Restate all of the data precisely, omitting nothing.
----
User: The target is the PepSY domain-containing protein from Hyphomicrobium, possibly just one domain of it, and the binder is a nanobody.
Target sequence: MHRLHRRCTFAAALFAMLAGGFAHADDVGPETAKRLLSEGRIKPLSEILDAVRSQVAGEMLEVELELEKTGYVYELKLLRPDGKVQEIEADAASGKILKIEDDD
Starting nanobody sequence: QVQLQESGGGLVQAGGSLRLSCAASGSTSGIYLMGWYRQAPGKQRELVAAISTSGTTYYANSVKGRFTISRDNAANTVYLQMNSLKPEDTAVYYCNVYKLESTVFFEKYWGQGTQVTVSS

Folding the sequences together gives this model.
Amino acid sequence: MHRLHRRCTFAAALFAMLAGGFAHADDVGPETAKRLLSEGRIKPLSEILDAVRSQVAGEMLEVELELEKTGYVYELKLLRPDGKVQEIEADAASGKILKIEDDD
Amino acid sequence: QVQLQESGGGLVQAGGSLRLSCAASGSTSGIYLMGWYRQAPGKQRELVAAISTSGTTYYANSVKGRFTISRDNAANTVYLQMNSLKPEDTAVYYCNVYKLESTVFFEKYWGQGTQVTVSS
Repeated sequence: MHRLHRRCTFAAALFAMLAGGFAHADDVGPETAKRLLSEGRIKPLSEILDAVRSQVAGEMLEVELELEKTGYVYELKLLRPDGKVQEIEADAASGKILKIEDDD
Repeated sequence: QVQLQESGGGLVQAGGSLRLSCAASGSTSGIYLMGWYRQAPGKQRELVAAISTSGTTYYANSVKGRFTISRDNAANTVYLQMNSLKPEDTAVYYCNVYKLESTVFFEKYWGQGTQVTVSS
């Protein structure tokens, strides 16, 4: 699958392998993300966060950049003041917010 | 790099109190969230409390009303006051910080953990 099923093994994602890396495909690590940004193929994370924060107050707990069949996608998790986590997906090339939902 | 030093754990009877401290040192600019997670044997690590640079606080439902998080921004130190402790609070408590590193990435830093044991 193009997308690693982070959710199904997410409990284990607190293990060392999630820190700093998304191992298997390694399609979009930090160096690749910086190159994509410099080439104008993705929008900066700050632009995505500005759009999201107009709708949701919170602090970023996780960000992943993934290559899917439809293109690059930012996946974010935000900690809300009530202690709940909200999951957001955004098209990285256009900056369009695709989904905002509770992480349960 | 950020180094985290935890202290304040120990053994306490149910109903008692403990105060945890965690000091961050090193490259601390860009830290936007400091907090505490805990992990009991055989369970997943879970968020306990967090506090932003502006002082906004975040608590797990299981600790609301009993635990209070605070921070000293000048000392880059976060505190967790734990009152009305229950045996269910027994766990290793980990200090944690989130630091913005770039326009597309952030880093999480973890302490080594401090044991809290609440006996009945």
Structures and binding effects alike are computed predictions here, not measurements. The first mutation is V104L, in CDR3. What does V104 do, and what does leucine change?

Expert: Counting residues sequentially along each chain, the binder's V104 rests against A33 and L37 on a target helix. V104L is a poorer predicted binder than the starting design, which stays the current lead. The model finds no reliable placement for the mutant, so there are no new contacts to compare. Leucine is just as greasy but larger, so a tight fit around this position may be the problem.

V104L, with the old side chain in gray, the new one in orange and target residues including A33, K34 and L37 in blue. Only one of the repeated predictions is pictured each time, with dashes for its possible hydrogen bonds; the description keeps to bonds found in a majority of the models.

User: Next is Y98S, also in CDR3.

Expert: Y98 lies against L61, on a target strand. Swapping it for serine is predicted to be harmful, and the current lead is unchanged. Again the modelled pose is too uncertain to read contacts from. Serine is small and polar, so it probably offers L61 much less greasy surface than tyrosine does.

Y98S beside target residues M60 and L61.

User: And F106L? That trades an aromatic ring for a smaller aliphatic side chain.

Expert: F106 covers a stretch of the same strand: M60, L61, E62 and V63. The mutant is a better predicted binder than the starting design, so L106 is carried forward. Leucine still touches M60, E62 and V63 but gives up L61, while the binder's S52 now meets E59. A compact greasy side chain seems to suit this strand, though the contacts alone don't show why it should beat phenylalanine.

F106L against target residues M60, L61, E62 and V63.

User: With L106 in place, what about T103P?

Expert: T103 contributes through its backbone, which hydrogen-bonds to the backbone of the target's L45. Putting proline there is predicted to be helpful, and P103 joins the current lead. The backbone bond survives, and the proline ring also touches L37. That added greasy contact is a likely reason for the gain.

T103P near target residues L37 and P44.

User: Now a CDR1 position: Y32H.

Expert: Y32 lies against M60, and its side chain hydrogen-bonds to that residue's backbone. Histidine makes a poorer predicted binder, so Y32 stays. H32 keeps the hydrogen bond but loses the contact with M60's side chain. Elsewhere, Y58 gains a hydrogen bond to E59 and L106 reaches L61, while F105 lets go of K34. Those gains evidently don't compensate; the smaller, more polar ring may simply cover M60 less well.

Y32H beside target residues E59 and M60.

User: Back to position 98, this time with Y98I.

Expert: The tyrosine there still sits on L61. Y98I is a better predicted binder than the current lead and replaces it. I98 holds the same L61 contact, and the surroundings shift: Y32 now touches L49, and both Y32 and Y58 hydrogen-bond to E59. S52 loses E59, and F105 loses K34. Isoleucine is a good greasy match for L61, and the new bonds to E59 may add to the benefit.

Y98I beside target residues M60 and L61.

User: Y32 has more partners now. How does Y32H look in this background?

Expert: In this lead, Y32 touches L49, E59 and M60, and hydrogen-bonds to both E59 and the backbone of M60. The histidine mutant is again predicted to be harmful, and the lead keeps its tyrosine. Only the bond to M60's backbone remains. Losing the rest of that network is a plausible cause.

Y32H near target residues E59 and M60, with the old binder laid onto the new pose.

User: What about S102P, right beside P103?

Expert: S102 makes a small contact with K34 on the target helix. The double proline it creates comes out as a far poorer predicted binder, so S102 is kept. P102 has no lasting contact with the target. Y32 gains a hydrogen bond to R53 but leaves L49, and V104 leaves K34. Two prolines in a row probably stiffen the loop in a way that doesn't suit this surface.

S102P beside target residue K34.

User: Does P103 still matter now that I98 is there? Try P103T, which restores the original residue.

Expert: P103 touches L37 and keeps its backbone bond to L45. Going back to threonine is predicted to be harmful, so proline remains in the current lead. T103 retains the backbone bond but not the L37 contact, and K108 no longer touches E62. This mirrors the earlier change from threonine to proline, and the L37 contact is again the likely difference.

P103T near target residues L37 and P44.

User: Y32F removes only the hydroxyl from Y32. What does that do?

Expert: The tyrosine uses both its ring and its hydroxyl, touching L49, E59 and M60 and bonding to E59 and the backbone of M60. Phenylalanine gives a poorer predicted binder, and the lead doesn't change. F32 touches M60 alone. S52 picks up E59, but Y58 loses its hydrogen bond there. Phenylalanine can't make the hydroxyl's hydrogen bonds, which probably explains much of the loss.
----
Answer space:
User: The target is the PepSY domain-containing protein from Hyphomicrobium, possibly just one domain of it, and the binder is a nanobody.
Target sequence: MHRLHRRCTFAAALFAMLAGGFAHADDVGPETAKRLLSEGRIKPLSEILDAVRSQVAGEMLEVELELEKTGYVYELKLLRPDGKVQEIEADAASGKILKIEDDD
Starting nanobody sequence: QVQLQESGGGLVQAGGSLRLSCAASGSTSGIYLMGWYRQAPGKQRELVAAISTSGTTYYANSVKGRFTISRDNAANTVYLQMNSLKPEDTAVYYCNVYKLESTVFFEKYWGQGTQVTVSS

Folding the sequences together gives this model.
Amino acid sequence: MHRLHRRCTFAAALFAMLAGGFAHADDVGPETAKRLLSEGRIKPLSEILDAVRSQVAGEMLEVELELEKTGYVYELKLLRPDGKVQEIEADAASGKILKIEDDD
Amino acid sequence: QVQLQESGGGLVQAGGSLRLSCAASGSTSGIYLMGWYRQAPGKQRELVAAISTSGTTYYANSVKGRFTISRDNAANTVYLQMNSLKPEDTAVYYCNVYKLESTVFFEKYWGQGTQVTVSS
Repeated sequence: MHRLHRRCTFAAALFAMLAGGFAHADDVGPETAKRLLSEGRIKPLSEILDAVRSQVAGEMLEVELELEKTGYVYELKLLRPDGKVQEIEADAASGKILKIEDDD
Repeated sequence: QVQLQESGGGLVQAGGSLRLSCAASGSTSGIYLMGWYRQAPGKQRELVAAISTSGTTYYANSVKGRFTISRDNAANTVYLQMNSLKPEDTAVYYCNVYKLESTVFFEKYWGQGTQVTVSS
């Protein structure tokens, strides 16, 4: 699958392998993300966060950049003041917010 | 790099109190969230409390009303006051910080953990 099923093994994602890396495909690590940004193929994370924060107050707990069949996608998790986590997906090339939902 | 030093754990009877401290040192600019997670044997690590640079606080439902998080921004130190402790609070408590590193990435830093044991 193009997308690693982070959710199904997410409990284990607190293990060392999630820190700093998304191992298997390694399609979009930090160096690749910086190159994509410099080439104008993705929008900066700050632009995505500005759009999201107009709708949701919170602090970023996780960000992943993934290559899917439809293109690059930012996946974010935000900690809300009530202690709940909200999951957001955004098209990285256009900056369009695709989904905002509770992480349960 | 950020180094985290935890202290304040120990053994306490149910109903008692403990105060945890965690000091961050090193490259601390860009830290936007400091907090505490805990992990009991055989369970997943879970968020306990967090506090932003502006002082906004975040608590797990299981600790609301009993635990209070605070921070000293000048000392880059976060505190967790734990009152009305229950045996269910027994766990290793980990200090944690989130630091913005770039326009597309952030880093999480973890302490080594401090044991809290609440006996009945």
Structures and binding effects alike are computed predictions here, not measurements. The first mutation is V104L, in CDR3. What does V104 do, and what does leucine change?

Expert: Counting residues sequentially along each chain, the binder's V104 rests against A33 and L37 on a target helix. V104L is a poorer predicted binder than the starting design, which stays the current lead. The model finds no reliable placement for the mutant, so there are no new contacts to compare. Leucine is just as greasy but larger, so a tight fit around this position may be the problem.

V104L, with the old side chain in gray, the new one in orange and target residues including A33, K34 and L37 in blue. Only one of the repeated predictions is pictured each time, with dashes for its possible hydrogen bonds; the description keeps to bonds found in a majority of the models.

User: Next is Y98S, also in CDR3.

Expert: Y98 lies against L61, on a target strand. Swapping it for serine is predicted to be harmful, and the current lead is unchanged. Again the modelled pose is too uncertain to read contacts from. Serine is small and polar, so it probably offers L61 much less greasy surface than tyrosine does.

Y98S beside target residues M60 and L61.

User: And F106L? That trades an aromatic ring for a smaller aliphatic side chain.

Expert: F106 covers a stretch of the same strand: M60, L61, E62 and V63. The mutant is a better predicted binder than the starting design, so L106 is carried forward. Leucine still touches M60, E62 and V63 but gives up L61, while the binder's S52 now meets E59. A compact greasy side chain seems to suit this strand, though the contacts alone don't show why it should beat phenylalanine.

F106L against target residues M60, L61, E62 and V63.

User: With L106 in place, what about T103P?

Expert: T103 contributes through its backbone, which hydrogen-bonds to the backbone of the target's L45. Putting proline there is predicted to be helpful, and P103 joins the current lead. The backbone bond survives, and the proline ring also touches L37. That added greasy contact is a likely reason for the gain.

T103P near target residues L37 and P44.

User: Now a CDR1 position: Y32H.

Expert: Y32 lies against M60, and its side chain hydrogen-bonds to that residue's backbone. Histidine makes a poorer predicted binder, so Y32 stays. H32 keeps the hydrogen bond but loses the contact with M60's side chain. Elsewhere, Y58 gains a hydrogen bond to E59 and L106 reaches L61, while F105 lets go of K34. Those gains evidently don't compensate; the smaller, more polar ring may simply cover M60 less well.

Y32H beside target residues E59 and M60.

User: Back to position 98, this time with Y98I.

Expert: The tyrosine there still sits on L61. Y98I is a better predicted binder than the current lead and replaces it. I98 holds the same L61 contact, and the surroundings shift: Y32 now touches L49, and both Y32 and Y58 hydrogen-bond to E59. S52 loses E59, and F105 loses K34. Isoleucine is a good greasy match for L61, and the new bonds to E59 may add to the benefit.

Y98I beside target residues M60 and L61.

User: Y32 has more partners now. How does Y32H look in this background?

Expert: In this lead, Y32 touches L49, E59 and M60, and hydrogen-bonds to both E59 and the backbone of M60. The histidine mutant is again predicted to be harmful, and the lead keeps its tyrosine. Only the bond to M60's backbone remains. Losing the rest of that network is a plausible cause.

Y32H near target residues E59 and M60, with the old binder laid onto the new pose.

User: What about S102P, right beside P103?

Expert: S102 makes a small contact with K34 on the target helix. The double proline it creates comes out as a far poorer predicted binder, so S102 is kept. P102 has no lasting contact with the target. Y32 gains a hydrogen bond to R53 but leaves L49, and V104 leaves K34. Two prolines in a row probably stiffen the loop in a way that doesn't suit this surface.

S102P beside target residue K34.

User: Does P103 still matter now that I98 is there? Try P103T, which restores the original residue.

Expert: P103 touches L37 and keeps its backbone bond to L45. Going back to threonine is predicted to be harmful, so proline remains in the current lead. T103 retains the backbone bond but not the L37 contact, and K108 no longer touches E62. This mirrors the earlier change from threonine to proline, and the L37 contact is again the likely difference.

P103T near target residues L37 and P44.

User: Y32F removes only the hydroxyl from Y32. What does that do?

Expert: The tyrosine uses both its ring and its hydroxyl, touching L49, E59 and M60 and bonding to E59 and the backbone of M60. Phenylalanine gives a poorer predicted binder, and the lead doesn't change. F32 touches M60 alone. S52 picks up E59, but Y58 loses its hydrogen bond there. Phenylalanine can't make the hydroxyl's hydrogen bonds, which probably explains much of the loss.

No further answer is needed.